By his twenty-fourth year, the greatest star on Earth had been worn out. Whereas Barnum and others had made millions of dollars from this elephant, Jumbo himself had little to show for it. His body was exhausted, his strength sapped, and his vitality drained. Jumbo could barely even lie down. When he did, it was a struggle to return upright. Scott thought privately that Jumbo might not make it through another year on the circuit. And yet, another circus season had just begun. Opening in New York, the Barnum and Bailey big top had already traveled through Pennsylvania, New England, and Maritime Canada. By September it was in Ontario.
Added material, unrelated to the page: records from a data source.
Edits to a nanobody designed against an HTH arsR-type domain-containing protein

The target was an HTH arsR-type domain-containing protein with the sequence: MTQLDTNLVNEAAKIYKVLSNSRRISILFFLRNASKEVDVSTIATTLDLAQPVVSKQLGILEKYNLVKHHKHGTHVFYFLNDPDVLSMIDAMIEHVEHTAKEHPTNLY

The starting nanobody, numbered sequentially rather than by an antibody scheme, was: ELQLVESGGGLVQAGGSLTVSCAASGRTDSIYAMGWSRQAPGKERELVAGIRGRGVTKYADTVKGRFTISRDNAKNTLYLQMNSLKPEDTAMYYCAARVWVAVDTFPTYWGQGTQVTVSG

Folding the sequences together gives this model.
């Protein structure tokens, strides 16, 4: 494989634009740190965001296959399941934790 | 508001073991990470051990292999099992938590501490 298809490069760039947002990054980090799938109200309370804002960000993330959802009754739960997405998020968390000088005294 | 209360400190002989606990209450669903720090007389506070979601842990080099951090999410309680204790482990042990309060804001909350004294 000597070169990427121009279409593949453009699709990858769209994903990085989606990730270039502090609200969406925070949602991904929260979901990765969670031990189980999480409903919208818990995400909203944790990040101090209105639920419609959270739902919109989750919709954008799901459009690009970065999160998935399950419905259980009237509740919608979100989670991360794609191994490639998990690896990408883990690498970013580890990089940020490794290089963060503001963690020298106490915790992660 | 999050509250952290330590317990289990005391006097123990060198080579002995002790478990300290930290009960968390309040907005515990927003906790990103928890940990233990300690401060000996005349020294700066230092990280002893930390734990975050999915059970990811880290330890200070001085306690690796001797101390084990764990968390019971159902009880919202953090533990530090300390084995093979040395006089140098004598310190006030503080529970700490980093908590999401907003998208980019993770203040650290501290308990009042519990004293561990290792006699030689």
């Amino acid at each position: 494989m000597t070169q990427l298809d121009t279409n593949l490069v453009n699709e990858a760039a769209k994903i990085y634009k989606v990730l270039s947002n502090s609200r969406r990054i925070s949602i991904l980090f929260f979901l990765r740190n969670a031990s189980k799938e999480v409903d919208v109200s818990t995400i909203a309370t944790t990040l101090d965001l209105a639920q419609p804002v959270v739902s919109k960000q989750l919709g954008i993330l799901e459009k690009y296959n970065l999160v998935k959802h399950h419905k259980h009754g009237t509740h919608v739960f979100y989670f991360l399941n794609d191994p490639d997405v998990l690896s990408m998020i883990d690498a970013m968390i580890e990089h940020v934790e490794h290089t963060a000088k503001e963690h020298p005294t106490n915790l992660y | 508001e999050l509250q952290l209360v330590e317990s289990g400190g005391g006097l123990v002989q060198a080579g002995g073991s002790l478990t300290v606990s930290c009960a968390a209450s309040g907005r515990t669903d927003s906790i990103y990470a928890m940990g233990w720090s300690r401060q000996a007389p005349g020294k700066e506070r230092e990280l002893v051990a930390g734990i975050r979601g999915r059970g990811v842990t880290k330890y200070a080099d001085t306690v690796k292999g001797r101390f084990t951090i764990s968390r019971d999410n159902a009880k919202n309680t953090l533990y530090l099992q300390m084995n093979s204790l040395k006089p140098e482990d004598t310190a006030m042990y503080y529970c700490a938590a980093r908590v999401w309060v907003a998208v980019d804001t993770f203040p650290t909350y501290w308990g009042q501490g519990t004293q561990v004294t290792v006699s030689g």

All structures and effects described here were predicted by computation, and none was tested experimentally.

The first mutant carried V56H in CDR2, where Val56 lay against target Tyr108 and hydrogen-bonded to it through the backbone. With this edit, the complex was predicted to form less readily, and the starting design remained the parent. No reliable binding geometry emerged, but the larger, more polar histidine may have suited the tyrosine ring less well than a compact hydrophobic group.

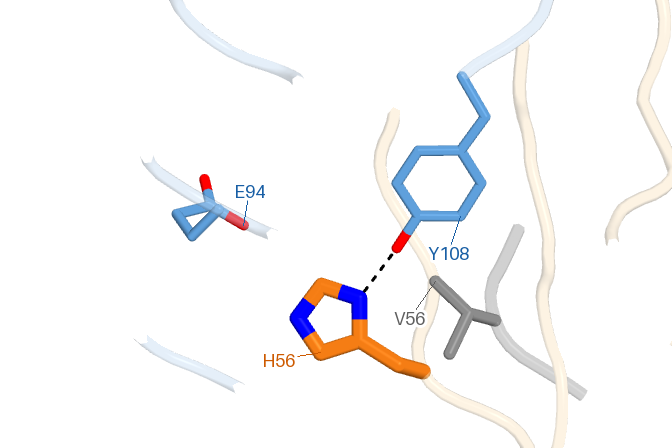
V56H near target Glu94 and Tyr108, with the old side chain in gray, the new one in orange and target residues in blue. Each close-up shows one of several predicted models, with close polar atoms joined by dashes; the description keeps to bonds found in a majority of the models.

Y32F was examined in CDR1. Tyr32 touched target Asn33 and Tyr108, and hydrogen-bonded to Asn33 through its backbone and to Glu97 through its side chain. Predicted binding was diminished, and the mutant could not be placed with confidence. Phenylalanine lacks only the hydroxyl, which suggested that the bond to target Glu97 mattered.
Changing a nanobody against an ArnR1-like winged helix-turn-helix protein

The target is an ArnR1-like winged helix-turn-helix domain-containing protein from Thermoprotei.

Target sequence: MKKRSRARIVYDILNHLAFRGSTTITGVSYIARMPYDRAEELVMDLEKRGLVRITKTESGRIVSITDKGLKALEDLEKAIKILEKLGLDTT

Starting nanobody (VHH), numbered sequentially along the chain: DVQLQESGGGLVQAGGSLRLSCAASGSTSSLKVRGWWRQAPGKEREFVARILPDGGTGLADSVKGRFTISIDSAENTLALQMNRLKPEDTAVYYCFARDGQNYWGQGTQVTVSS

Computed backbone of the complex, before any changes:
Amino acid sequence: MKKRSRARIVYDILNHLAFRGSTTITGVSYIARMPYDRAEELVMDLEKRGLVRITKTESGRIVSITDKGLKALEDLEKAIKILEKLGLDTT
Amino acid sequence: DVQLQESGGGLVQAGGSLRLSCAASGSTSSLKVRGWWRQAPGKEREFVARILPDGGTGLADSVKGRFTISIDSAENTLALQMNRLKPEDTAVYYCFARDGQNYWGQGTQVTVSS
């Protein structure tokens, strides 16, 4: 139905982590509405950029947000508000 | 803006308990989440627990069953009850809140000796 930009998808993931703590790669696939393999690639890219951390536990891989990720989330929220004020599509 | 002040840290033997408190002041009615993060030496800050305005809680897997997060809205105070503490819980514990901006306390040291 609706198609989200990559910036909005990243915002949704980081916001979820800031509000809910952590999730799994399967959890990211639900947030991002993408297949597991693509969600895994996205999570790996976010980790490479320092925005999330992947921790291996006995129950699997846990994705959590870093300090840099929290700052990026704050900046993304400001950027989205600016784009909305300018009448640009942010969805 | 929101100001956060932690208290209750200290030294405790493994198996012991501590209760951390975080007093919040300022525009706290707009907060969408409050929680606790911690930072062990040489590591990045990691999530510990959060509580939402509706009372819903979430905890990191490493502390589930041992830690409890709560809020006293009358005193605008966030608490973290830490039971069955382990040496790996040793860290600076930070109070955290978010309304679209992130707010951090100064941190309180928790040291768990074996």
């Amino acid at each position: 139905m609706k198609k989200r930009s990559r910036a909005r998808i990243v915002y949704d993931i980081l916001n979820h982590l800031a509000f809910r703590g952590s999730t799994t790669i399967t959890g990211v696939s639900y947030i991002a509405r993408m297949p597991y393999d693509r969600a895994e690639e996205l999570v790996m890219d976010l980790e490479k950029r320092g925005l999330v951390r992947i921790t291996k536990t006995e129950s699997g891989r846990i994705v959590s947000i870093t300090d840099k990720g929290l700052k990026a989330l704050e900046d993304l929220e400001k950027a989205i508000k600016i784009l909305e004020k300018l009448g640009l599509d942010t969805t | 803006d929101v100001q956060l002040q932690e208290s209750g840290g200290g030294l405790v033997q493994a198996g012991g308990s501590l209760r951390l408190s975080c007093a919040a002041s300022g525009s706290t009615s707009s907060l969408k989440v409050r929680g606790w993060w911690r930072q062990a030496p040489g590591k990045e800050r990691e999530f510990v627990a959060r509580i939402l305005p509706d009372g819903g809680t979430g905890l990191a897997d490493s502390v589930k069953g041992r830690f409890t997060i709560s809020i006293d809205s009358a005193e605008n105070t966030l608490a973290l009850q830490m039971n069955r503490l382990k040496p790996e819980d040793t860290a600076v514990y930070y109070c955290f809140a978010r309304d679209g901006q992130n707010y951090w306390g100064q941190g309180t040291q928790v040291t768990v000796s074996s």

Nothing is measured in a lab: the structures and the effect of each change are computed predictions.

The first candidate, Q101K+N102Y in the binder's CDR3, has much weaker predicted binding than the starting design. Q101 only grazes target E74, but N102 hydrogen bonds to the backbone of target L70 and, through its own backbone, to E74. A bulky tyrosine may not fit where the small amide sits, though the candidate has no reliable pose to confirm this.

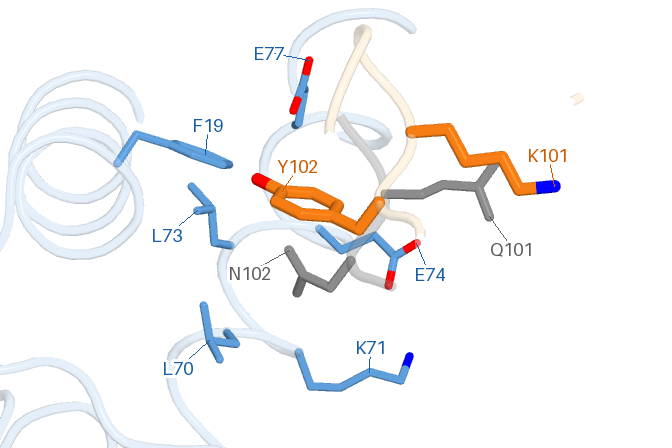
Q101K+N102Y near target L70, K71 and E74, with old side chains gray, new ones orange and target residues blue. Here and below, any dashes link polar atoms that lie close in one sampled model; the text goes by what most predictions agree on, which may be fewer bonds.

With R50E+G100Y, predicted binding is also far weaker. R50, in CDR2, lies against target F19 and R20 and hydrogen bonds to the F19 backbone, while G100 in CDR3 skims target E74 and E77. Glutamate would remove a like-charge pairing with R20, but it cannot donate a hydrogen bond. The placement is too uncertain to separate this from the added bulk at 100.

There are several versions of events that unfolded on September 15, 1885: the night that Jumbo the elephant was killed. Each begins in a similar manner. The circus was in St. Thomas, a small town located in the southern region of the province. The final performance had just ended. Tom and Jumbo were in the process of being led back to their respective train cars by Matthew Scott. While all three were walking along the tracks, the sound of a fast approaching freight train could be heard in the distance. It is at this point where the stories diverge.
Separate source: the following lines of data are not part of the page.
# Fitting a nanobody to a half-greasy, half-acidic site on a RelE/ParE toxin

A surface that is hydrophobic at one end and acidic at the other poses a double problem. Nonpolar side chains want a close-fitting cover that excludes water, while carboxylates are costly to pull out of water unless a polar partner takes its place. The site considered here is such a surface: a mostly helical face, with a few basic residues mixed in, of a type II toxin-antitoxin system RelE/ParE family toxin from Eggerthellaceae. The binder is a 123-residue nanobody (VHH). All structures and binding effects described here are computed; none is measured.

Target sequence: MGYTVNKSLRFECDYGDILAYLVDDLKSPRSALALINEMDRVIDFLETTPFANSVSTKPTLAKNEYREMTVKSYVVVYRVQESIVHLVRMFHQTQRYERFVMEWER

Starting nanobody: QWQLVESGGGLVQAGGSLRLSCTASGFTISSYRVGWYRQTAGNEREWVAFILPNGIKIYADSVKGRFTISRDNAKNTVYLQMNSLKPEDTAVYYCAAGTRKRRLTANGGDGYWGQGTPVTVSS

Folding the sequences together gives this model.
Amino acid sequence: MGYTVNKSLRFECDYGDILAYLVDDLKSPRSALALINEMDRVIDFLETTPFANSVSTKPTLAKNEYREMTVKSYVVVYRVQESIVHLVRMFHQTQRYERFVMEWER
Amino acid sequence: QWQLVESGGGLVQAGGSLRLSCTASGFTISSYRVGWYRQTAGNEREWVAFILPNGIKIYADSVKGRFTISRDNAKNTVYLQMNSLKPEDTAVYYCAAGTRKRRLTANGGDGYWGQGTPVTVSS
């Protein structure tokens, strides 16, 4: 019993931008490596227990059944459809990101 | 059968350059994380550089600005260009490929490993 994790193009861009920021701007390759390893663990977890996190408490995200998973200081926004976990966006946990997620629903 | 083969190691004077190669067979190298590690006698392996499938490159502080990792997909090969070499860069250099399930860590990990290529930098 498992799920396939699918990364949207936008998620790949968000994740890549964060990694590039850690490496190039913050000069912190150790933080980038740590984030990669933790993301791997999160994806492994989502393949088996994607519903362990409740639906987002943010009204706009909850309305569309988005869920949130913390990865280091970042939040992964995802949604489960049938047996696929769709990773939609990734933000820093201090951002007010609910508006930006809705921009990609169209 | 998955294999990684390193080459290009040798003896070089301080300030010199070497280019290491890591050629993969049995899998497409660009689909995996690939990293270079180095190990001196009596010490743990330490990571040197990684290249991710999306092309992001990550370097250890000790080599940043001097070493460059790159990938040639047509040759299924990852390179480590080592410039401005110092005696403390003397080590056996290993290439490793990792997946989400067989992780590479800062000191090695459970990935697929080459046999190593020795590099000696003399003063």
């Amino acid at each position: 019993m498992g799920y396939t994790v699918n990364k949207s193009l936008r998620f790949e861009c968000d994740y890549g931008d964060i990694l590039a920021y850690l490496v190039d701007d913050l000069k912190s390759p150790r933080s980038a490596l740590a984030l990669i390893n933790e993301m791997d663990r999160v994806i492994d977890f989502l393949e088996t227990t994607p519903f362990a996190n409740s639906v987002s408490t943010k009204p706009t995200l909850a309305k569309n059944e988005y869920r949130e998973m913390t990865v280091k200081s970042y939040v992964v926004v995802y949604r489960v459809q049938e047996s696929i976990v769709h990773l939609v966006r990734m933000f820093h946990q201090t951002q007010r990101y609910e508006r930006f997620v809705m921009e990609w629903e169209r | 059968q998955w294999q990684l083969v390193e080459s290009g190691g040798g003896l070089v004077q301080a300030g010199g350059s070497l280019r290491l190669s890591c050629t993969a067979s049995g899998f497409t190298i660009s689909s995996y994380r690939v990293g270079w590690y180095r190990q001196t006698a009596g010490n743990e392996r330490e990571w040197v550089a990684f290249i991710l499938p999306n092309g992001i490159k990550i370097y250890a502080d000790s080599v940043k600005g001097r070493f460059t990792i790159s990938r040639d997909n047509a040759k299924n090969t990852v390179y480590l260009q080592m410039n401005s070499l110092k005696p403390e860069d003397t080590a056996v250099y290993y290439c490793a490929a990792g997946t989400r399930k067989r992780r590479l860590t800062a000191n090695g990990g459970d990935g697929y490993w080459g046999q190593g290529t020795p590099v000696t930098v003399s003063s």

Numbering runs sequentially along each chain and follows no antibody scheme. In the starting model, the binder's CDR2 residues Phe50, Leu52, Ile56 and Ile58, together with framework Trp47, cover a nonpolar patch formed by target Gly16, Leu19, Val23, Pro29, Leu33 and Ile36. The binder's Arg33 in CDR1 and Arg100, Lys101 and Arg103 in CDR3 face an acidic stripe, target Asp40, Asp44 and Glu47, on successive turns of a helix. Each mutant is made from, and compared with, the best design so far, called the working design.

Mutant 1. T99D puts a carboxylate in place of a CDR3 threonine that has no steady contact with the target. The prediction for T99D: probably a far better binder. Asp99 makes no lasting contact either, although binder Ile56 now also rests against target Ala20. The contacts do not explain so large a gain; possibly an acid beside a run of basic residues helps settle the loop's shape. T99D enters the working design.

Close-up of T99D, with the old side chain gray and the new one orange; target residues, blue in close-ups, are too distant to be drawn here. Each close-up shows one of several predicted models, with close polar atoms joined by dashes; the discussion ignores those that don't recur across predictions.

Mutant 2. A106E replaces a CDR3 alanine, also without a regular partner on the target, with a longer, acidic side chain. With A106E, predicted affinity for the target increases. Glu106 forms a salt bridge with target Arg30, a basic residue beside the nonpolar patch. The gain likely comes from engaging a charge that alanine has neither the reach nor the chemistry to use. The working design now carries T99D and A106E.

One version has Scott, heroically but unsuccessfully, attempting to lead the elephants to safety by guiding them down a shallow embankment that bordered one side of the tracks. Another has the trainer scrambling off on his own, leaving the pair of elephants to their own devices. In both scenarios, the first to be hit by the locomotive was tiny Tom Thumb. Tossed into the air like a rag-doll, he crashed into a nearby pole and sustained serious, but not life-threatening, injuries. Tom, years later, would be sold to the Central Park Zoo in New York City, where he would spend the rest of his days.

Jumbo was the next to be struck. It happened in one of three ways. The first account has the elephant initially following Scott down the embankment. However, Jumbo got confused or scared by the on-coming train, raced back up onto the tracks, and was hit from behind. Another has Jumbo rushing along the tracks. He was apparently looking for a gap in the line of stationary train-cars, which bordered the opposite side. But he missed the opening, and, when he doubled back, the train smashed into him. A third version has Jumbo escaping from Scott and charging towards the train. He rammed the engine head-on.
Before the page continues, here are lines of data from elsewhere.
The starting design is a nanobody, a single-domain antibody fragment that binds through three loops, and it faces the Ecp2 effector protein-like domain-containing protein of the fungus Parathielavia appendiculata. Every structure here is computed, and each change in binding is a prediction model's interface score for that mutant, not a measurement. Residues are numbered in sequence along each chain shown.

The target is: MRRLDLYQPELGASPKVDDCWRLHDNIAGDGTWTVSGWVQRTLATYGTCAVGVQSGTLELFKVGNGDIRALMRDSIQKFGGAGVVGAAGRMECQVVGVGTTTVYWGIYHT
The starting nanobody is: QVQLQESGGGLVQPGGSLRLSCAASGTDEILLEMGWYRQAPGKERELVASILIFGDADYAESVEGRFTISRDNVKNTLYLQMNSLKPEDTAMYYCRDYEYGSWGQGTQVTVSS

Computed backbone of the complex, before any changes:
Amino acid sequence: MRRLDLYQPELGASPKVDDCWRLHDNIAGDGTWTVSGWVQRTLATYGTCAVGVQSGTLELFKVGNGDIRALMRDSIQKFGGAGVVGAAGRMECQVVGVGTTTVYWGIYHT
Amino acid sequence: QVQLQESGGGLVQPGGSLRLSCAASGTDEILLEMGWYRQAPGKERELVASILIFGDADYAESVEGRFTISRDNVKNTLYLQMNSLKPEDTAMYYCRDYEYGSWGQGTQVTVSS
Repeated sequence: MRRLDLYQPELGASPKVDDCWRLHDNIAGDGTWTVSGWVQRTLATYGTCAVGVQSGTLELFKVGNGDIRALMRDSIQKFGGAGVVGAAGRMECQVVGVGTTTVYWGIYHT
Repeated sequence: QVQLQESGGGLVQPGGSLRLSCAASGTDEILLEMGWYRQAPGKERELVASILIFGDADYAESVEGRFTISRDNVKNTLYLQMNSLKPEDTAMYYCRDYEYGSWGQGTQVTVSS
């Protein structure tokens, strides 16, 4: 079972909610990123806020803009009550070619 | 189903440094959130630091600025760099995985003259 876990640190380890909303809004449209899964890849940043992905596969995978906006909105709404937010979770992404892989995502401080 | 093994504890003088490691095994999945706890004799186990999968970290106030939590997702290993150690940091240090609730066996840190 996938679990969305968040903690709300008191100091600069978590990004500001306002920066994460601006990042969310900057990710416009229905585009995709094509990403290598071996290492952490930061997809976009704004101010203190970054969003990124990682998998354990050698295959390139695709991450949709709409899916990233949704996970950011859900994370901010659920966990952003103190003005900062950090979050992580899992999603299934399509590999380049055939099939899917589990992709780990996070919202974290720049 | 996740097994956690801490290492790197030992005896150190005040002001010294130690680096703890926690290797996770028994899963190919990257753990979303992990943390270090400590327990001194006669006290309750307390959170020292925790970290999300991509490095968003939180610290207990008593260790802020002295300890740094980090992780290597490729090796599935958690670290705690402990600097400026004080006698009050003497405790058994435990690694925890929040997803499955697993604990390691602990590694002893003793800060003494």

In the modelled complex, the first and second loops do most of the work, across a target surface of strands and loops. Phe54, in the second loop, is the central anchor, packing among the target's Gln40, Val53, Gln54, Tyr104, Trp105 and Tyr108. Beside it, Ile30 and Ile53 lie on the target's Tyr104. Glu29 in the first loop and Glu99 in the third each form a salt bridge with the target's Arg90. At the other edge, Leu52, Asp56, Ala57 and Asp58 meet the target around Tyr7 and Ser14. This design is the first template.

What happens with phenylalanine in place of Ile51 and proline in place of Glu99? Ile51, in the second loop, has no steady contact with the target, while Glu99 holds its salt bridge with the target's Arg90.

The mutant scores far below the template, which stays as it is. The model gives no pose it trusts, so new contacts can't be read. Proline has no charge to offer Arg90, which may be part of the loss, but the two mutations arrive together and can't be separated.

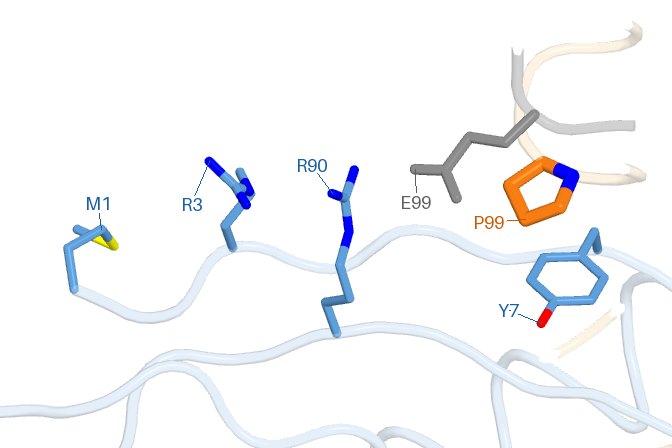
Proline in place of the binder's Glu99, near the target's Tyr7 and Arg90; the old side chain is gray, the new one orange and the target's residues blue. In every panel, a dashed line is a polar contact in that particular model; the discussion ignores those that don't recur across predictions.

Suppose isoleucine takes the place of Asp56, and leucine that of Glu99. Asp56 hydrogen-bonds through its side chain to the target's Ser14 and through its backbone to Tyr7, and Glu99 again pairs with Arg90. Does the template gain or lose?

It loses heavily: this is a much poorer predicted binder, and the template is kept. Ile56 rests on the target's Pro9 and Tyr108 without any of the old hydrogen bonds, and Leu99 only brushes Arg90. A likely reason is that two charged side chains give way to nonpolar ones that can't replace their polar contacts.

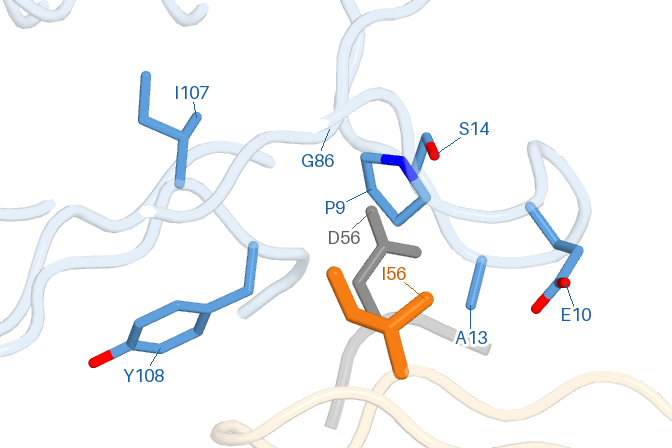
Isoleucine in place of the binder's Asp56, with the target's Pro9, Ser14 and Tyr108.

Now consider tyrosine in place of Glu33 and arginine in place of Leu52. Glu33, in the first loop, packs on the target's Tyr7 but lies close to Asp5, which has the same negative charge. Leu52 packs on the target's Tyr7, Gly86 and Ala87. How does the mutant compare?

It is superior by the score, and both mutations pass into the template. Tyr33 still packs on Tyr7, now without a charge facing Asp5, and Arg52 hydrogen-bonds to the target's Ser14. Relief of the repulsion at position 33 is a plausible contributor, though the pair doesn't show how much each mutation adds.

As for how Jumbo ultimately died, that also depends on which version of the story you believe. Some said that the world’s most famous elephant was killed almost immediately. While others stated that he suffered for at least three hours before dying. Barnum himself cooked up his own tall tale: claiming that Jumbo died instantly after sacrificing his own life to rescue little Tom Thumb from the speeding train.

In the end, none of these unknowns, discrepancies, or fabrications are important. Jumbo died that autumn day. He spent his life working for the Regents Park Zoo and the Barnum and Bailey Circus.

Before the days of radio, television, or motion pictures, he was one of the first international superstars of the entertainment world. Indeed, over the past two centuries, books have been written about him. Songs have been sung in his honor. Movies have been made depicting him. An Ohio town was once named after him. He has been used to advertise countless consumer products.

To this day, Jumbo remains firmly planted in the English lexicon. That little, sickly elephant—once mocked as Mumbo Jumbo—grew into a large, powerful, and resistant fellow-creature, one still worthy of our respect and veneration.